The IS attack on Brussels is the latest of that criminal state’s destructive agenda and once again IS has succeeded in distracting the Western powers to spend their time, resources and energy in upgrading and tightening domestic security while continuing with their half-hearted measures to fight IS on its own turf.
The main target of IS is not Europe or America, UK or Australia but Iraq and Syria, two countries that have fallen into the hands of the Shiah who are only fifteen per cent of world Muslim population.
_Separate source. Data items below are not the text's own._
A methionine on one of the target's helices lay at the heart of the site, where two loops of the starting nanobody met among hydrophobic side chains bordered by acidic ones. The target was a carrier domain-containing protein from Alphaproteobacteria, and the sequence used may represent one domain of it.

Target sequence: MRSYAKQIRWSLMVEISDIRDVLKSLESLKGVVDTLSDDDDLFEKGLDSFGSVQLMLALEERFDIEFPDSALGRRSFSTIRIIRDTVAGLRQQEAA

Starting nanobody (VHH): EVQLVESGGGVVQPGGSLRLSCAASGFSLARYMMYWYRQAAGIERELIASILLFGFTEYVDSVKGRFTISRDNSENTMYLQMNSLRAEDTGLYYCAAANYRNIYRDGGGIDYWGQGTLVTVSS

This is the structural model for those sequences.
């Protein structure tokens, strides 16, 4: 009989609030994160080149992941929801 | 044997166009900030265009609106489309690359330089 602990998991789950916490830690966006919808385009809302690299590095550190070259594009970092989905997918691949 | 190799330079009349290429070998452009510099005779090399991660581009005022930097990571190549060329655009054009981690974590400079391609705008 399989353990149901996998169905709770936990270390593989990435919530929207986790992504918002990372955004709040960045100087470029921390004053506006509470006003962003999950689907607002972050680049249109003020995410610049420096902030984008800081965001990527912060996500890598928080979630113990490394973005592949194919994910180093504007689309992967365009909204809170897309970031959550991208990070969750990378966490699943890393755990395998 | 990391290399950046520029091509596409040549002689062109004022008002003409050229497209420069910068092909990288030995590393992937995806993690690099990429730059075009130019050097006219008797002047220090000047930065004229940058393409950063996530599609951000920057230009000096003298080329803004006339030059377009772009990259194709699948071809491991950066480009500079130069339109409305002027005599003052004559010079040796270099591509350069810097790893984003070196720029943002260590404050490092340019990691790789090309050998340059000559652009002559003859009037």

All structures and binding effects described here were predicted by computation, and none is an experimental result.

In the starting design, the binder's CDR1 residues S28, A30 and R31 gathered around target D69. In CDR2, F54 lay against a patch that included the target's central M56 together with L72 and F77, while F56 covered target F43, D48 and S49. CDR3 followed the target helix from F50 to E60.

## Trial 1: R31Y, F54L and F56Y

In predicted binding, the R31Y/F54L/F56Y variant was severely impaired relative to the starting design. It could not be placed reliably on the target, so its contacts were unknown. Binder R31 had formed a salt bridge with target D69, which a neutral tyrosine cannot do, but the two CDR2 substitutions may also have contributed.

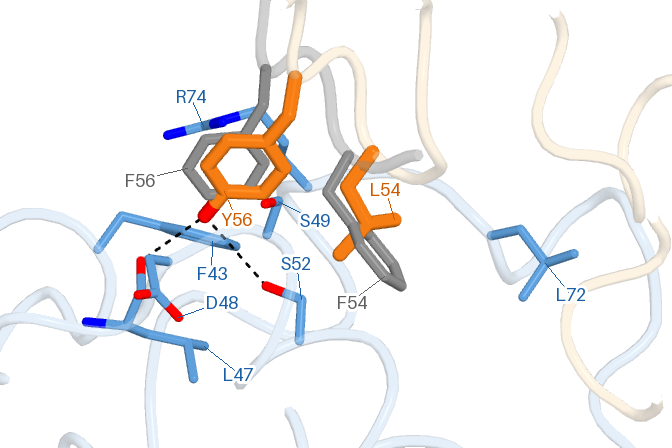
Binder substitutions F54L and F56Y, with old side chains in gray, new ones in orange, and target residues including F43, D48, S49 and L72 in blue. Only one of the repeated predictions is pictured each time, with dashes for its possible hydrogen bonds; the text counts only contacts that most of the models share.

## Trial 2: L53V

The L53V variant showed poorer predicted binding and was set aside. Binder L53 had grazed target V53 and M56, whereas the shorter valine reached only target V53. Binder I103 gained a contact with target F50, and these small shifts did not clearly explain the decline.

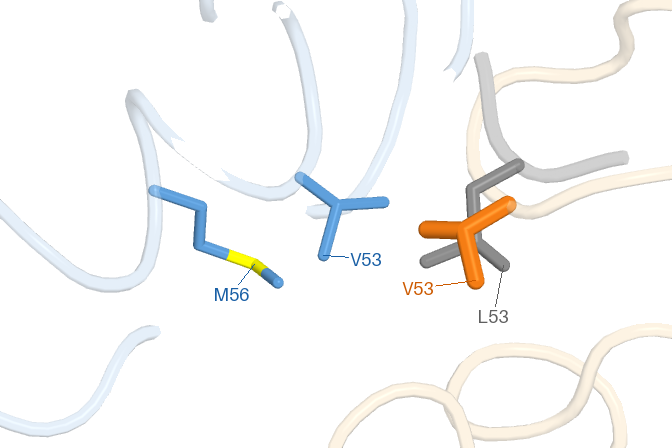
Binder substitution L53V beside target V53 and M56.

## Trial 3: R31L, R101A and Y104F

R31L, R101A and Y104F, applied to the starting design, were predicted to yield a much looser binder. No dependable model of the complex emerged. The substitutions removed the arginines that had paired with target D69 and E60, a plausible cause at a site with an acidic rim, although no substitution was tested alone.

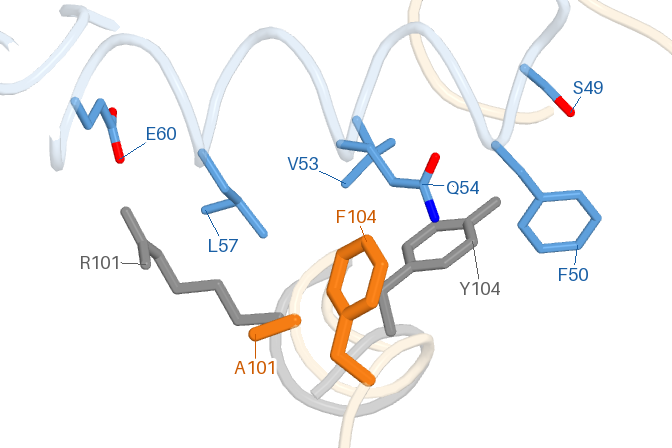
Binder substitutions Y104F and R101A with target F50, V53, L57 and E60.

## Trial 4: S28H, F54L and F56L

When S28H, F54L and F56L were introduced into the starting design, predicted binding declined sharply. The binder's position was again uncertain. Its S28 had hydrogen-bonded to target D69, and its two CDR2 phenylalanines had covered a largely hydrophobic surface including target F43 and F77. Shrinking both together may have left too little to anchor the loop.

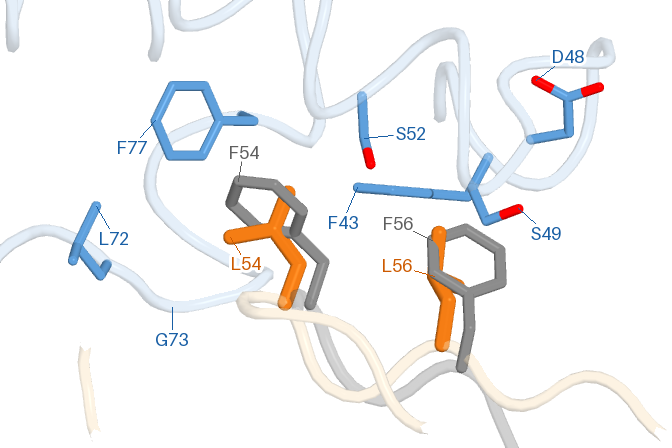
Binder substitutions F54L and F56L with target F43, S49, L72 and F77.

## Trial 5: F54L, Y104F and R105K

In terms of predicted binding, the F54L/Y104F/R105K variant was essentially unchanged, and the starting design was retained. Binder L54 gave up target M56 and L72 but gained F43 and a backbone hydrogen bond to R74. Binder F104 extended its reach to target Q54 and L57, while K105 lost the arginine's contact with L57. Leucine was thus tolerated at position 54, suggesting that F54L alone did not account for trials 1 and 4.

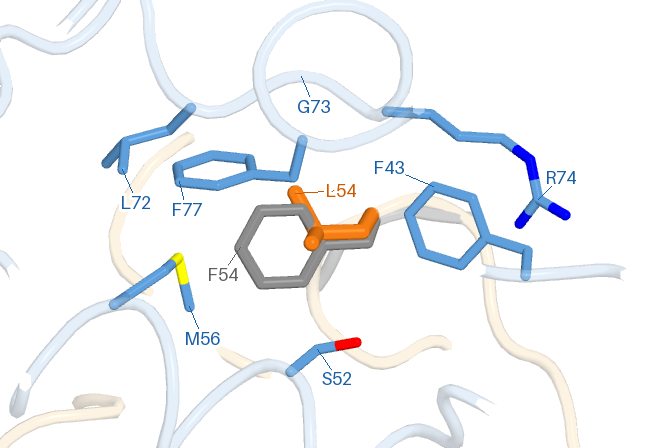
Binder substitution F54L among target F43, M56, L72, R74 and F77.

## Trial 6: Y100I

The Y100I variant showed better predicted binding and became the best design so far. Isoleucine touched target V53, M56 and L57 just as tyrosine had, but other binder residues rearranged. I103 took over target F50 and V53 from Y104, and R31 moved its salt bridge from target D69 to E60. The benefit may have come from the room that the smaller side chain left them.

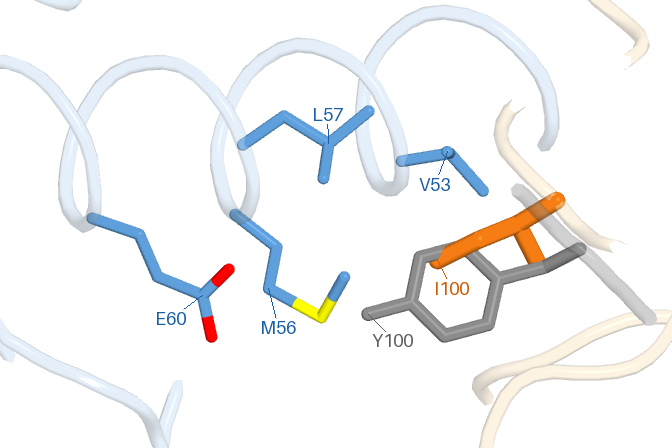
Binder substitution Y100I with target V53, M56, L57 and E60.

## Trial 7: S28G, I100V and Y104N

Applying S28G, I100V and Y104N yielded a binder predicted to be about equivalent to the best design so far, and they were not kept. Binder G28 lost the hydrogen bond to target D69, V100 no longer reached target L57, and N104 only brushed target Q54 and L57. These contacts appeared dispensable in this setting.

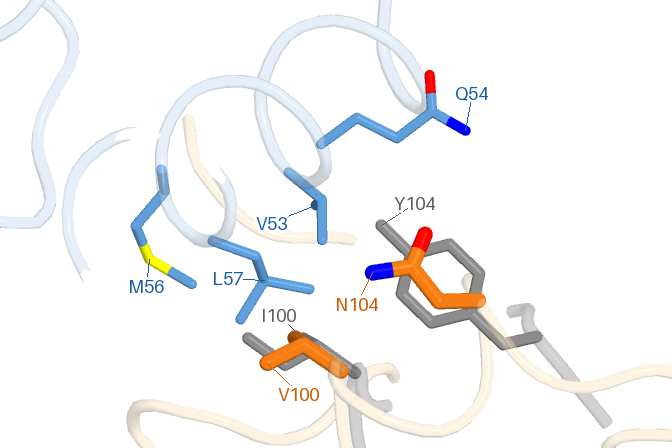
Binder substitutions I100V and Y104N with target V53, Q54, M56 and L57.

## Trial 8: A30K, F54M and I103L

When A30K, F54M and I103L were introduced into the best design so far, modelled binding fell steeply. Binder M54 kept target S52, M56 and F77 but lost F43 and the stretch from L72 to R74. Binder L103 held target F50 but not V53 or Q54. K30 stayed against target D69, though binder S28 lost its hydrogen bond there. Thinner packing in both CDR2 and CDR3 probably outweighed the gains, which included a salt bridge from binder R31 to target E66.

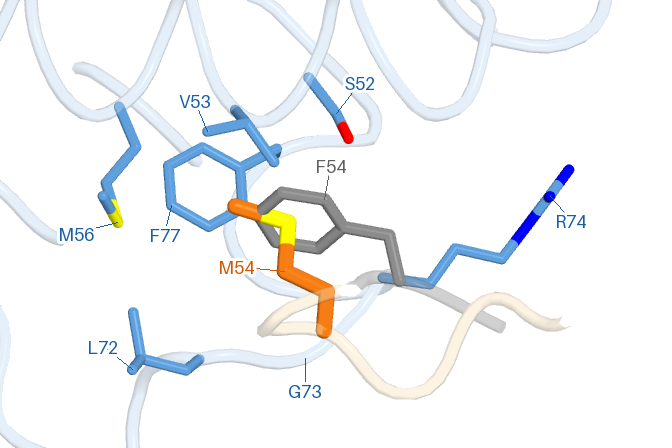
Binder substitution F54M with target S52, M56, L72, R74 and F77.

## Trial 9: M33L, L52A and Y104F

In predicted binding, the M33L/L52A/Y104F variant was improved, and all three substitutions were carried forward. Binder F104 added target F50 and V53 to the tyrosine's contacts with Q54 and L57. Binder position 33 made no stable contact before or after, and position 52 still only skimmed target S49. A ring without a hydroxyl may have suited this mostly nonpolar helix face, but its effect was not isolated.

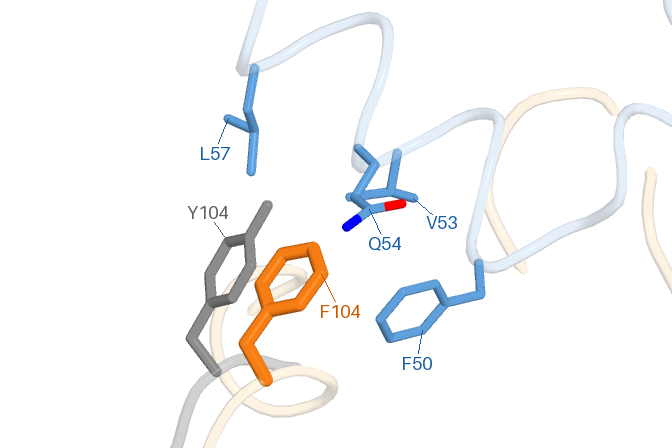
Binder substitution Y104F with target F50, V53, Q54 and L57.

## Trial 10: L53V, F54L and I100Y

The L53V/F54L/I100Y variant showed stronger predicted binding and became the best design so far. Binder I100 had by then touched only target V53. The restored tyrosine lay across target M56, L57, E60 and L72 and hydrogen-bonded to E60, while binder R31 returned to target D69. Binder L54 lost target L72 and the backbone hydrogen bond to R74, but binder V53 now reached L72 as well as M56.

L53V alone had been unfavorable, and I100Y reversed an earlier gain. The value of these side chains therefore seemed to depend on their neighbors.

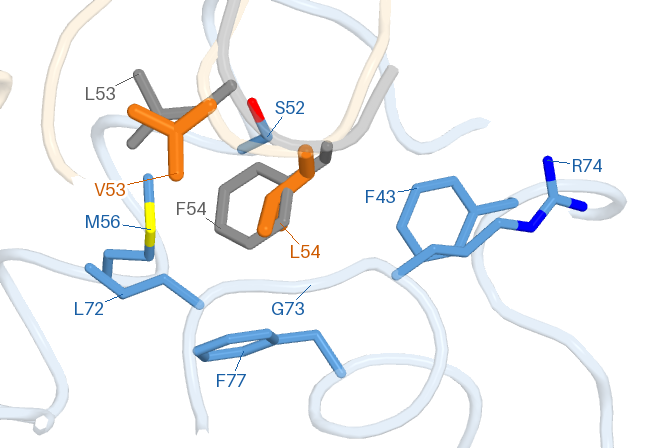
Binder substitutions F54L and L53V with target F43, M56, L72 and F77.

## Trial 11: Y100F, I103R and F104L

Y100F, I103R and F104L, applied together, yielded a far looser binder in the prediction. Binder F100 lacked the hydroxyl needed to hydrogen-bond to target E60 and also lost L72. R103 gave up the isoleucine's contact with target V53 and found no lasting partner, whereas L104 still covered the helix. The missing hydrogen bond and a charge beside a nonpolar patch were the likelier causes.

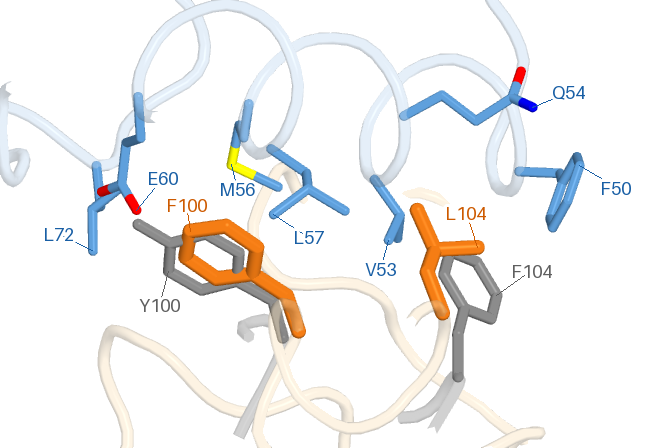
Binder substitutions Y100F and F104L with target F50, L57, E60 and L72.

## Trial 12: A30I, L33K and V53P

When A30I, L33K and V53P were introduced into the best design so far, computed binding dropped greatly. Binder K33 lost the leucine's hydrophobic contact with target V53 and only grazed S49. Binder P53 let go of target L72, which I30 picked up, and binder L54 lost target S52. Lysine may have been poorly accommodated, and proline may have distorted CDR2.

The political implications of this sectarian dynamics in the Middle East are largely being forgotten in the current debates over War on Terrorism.

Photo – The three men captured on CCTV camera at Brussels airport, who are believed to have been identified, and went on to carry out the attacks
When the British created Iraq from the ashes of the Ottoman Empire they deliberately installed in 1921 a Sunni Muslim, King Faisal, to rule over the Shia majority – just as they chose a Hindu to rule over the Muslim majority Kashmir in India in 1846. Sunni rule over the Shia majority continued in Iraq until it was reversed after the U.S. invasion in 2003 and subsequent withdrawal in 2007-8. IS is now fighting to bring Iraq back under Sunni rule.